── INPUT MATERIAL
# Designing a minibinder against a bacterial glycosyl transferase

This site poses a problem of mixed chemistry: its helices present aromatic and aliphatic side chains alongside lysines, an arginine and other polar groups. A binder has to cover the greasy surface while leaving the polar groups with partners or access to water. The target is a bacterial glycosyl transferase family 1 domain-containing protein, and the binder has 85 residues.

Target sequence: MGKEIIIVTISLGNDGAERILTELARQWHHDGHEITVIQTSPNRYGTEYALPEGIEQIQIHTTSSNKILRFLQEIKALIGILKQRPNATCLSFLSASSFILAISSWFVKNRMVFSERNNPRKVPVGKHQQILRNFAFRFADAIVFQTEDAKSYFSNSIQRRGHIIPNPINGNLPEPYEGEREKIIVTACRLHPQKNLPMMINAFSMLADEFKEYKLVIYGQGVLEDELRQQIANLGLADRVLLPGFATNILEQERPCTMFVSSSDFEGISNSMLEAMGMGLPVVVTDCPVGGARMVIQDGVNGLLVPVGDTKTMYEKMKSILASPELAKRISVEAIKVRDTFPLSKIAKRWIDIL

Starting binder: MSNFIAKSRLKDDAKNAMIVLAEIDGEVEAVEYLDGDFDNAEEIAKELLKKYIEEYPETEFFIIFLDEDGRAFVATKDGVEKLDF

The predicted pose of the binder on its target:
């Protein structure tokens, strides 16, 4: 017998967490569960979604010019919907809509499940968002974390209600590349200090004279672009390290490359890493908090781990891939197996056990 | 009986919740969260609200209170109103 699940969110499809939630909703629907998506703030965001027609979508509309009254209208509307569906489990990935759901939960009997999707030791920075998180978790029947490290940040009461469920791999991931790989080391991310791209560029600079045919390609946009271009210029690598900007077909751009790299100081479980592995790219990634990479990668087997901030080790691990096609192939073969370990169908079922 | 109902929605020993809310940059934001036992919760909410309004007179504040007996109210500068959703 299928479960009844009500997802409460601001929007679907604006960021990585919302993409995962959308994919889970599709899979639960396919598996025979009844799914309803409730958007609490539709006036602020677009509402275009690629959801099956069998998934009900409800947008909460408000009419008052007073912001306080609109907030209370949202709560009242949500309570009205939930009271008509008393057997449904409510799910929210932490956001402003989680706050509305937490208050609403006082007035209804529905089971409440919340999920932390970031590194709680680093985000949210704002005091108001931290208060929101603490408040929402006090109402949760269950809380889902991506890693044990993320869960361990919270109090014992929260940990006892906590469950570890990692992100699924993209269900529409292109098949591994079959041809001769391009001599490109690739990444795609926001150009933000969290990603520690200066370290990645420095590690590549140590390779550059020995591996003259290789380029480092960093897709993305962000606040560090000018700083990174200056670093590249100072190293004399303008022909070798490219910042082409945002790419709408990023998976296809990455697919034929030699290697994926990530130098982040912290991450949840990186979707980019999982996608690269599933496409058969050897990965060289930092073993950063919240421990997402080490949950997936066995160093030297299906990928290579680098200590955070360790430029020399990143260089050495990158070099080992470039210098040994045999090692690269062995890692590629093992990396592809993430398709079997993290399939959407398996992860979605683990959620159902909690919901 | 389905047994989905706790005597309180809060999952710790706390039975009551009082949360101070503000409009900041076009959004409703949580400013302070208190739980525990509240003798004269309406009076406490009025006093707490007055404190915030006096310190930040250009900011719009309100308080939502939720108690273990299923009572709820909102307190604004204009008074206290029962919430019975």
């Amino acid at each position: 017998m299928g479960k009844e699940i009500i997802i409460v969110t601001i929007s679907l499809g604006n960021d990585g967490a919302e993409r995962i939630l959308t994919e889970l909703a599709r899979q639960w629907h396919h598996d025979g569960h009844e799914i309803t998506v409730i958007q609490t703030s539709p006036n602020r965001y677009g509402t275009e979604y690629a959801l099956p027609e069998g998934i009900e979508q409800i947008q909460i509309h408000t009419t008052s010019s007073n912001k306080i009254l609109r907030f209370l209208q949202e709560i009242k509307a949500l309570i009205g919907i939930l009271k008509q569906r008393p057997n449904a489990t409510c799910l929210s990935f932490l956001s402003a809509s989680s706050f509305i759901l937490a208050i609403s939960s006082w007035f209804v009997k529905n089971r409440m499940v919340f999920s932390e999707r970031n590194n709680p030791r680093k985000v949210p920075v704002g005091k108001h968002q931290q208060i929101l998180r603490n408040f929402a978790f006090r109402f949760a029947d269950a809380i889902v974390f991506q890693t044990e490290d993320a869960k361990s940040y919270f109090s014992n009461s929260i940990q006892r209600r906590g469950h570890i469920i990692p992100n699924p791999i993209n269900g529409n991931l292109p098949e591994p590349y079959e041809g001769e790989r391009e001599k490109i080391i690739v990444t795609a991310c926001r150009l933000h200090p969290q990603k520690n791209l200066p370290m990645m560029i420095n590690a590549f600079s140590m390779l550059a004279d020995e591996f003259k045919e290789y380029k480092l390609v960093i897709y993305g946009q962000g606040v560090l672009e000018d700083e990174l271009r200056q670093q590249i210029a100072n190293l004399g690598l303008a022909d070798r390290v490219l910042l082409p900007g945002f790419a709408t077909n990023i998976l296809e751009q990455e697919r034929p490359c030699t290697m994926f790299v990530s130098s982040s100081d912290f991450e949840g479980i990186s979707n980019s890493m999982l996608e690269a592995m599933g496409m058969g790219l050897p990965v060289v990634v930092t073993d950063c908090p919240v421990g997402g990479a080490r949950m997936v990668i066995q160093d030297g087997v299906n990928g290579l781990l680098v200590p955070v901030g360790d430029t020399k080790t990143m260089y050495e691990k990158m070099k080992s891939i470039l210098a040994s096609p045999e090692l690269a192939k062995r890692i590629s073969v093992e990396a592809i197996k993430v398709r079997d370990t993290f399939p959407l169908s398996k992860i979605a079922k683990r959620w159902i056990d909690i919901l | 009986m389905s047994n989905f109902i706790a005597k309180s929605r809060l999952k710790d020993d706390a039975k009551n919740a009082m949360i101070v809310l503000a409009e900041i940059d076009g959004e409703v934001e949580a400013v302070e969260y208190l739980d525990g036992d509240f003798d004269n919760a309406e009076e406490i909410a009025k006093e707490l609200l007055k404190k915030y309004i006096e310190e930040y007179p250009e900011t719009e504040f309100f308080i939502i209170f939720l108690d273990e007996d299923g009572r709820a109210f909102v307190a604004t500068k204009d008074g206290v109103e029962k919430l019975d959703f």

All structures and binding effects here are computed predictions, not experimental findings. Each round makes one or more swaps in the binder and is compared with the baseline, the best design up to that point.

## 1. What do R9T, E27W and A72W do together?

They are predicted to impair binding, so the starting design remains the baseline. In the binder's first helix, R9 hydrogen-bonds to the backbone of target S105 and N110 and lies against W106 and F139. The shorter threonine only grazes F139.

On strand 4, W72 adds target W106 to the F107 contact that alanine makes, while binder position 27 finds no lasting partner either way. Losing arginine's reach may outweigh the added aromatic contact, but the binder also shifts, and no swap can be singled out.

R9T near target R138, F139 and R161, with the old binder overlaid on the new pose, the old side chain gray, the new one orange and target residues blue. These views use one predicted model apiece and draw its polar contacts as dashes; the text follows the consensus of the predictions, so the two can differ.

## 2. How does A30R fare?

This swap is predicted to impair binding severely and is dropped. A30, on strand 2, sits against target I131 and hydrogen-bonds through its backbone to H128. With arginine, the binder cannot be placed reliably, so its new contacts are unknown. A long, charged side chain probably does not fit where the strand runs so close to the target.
────
── INPUT MATERIAL
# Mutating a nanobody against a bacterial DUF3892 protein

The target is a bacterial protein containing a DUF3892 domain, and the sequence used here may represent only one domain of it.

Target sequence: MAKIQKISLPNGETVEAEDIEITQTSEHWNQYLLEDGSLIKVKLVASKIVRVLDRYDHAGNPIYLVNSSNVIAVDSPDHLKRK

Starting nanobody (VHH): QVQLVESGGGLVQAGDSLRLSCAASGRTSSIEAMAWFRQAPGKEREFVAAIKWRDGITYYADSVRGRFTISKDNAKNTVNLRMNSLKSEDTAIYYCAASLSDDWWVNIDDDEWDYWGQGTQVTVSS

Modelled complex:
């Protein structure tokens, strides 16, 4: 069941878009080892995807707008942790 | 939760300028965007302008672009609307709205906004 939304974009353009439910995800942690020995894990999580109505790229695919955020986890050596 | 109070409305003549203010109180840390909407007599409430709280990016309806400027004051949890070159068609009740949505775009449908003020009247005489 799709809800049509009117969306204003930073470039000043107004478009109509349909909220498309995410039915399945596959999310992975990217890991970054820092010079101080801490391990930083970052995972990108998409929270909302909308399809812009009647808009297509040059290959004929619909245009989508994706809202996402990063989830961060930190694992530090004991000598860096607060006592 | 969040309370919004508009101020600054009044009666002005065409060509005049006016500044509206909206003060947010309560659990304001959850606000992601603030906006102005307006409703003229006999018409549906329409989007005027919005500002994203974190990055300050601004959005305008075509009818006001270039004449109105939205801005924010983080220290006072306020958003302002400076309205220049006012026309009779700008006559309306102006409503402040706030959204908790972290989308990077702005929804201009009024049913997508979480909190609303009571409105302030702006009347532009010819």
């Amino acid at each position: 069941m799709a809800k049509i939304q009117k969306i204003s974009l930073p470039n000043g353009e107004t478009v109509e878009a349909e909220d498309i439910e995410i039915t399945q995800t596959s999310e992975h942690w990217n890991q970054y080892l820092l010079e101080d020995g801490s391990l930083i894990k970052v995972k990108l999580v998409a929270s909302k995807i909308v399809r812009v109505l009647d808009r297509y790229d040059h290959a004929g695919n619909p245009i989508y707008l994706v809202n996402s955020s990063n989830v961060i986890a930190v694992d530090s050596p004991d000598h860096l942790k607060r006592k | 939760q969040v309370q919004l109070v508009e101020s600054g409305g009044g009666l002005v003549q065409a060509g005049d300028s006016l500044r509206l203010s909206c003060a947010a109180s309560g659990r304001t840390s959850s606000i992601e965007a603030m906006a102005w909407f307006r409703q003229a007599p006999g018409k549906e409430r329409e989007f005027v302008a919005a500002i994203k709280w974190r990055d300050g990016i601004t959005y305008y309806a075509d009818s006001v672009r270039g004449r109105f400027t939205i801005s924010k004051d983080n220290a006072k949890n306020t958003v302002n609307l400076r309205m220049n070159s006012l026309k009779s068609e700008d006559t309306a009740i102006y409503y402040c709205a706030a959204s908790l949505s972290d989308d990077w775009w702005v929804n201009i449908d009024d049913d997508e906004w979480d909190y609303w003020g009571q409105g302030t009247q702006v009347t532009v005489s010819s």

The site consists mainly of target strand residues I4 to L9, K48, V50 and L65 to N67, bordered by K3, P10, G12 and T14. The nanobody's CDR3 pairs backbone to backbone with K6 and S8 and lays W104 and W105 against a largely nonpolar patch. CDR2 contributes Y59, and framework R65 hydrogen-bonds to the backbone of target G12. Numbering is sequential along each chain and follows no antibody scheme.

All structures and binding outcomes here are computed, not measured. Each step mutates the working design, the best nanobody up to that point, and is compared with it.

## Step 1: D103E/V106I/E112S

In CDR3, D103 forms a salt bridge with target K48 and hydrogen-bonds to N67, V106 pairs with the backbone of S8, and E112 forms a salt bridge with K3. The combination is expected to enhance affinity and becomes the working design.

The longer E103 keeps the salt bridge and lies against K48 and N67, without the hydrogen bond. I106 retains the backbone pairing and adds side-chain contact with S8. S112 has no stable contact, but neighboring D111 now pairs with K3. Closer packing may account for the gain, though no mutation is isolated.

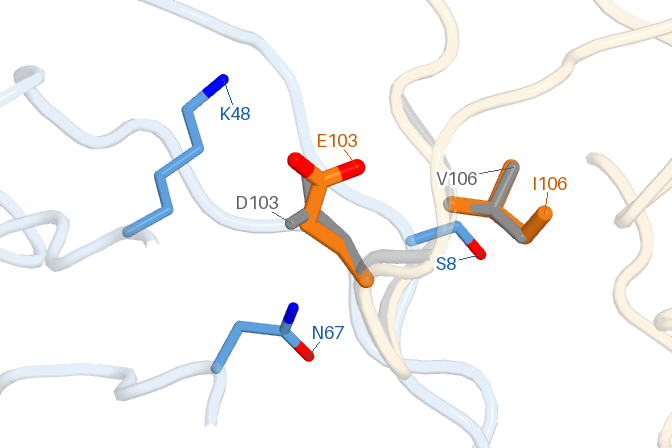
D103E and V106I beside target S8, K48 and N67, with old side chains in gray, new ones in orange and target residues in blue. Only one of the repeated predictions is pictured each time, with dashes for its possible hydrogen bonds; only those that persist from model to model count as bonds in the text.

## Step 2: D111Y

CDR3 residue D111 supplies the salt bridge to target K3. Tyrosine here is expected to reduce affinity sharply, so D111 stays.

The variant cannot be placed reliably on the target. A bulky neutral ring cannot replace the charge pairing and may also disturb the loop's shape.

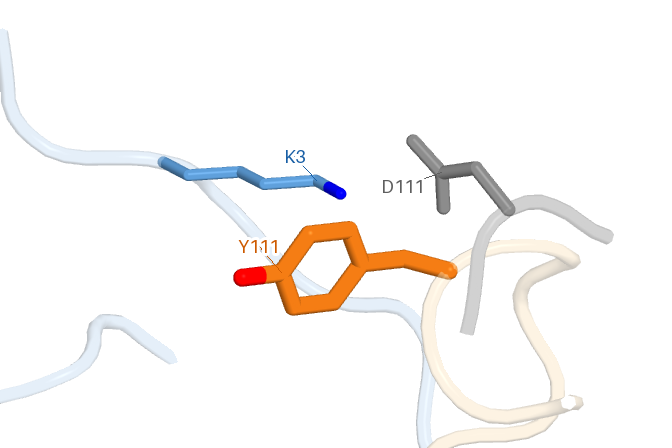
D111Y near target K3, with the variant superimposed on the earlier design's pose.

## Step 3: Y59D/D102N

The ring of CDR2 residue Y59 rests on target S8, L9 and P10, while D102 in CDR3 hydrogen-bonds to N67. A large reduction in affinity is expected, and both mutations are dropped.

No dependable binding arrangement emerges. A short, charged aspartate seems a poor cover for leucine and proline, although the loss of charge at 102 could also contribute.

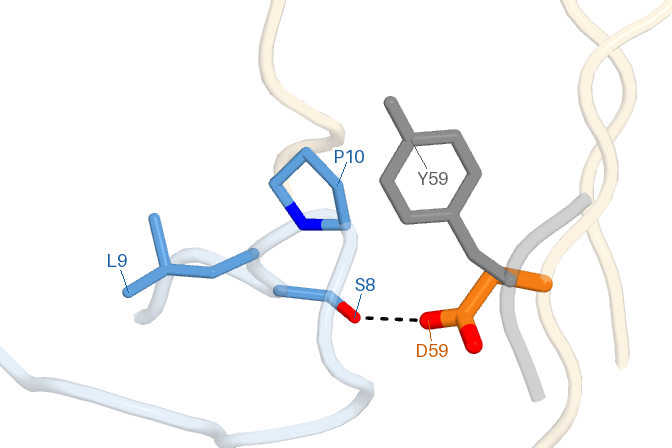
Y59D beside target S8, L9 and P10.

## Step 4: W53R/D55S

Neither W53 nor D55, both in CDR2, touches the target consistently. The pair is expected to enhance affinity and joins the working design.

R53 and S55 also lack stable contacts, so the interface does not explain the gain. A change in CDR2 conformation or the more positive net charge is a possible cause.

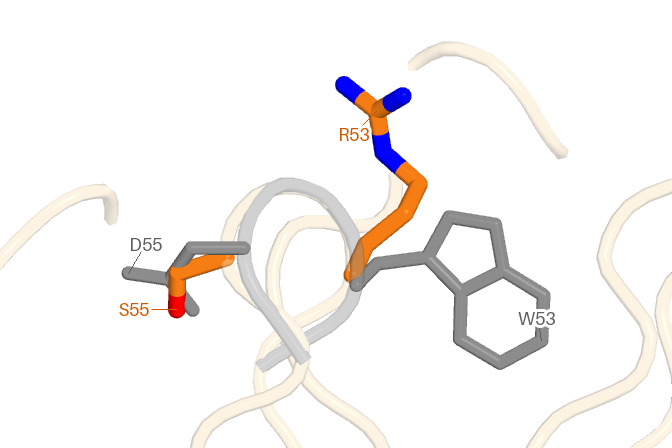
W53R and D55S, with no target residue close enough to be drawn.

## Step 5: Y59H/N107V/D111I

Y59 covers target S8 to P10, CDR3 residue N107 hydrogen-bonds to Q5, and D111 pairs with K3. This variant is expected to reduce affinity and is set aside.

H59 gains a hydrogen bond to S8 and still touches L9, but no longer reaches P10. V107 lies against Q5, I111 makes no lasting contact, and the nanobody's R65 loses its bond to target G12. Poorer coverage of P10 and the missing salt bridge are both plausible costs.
────
TASK BRIEF: From the material above, retype precisely the lines between the line holding "# Designing a" and the line holding "This site poses", inclusive, and nothing beyond them.

EXPECTED ANSWER:
# Designing a minibinder against a bacterial glycosyl transferase

This site poses a problem of mixed chemistry: its helices present aromatic and aliphatic side chains alongside lysines, an arginine and other polar groups. A binder has to cover the greasy surface while leaving the polar groups with partners or access to water. The target is a bacterial glycosyl transferase family 1 domain-containing protein, and the binder has 85 residues.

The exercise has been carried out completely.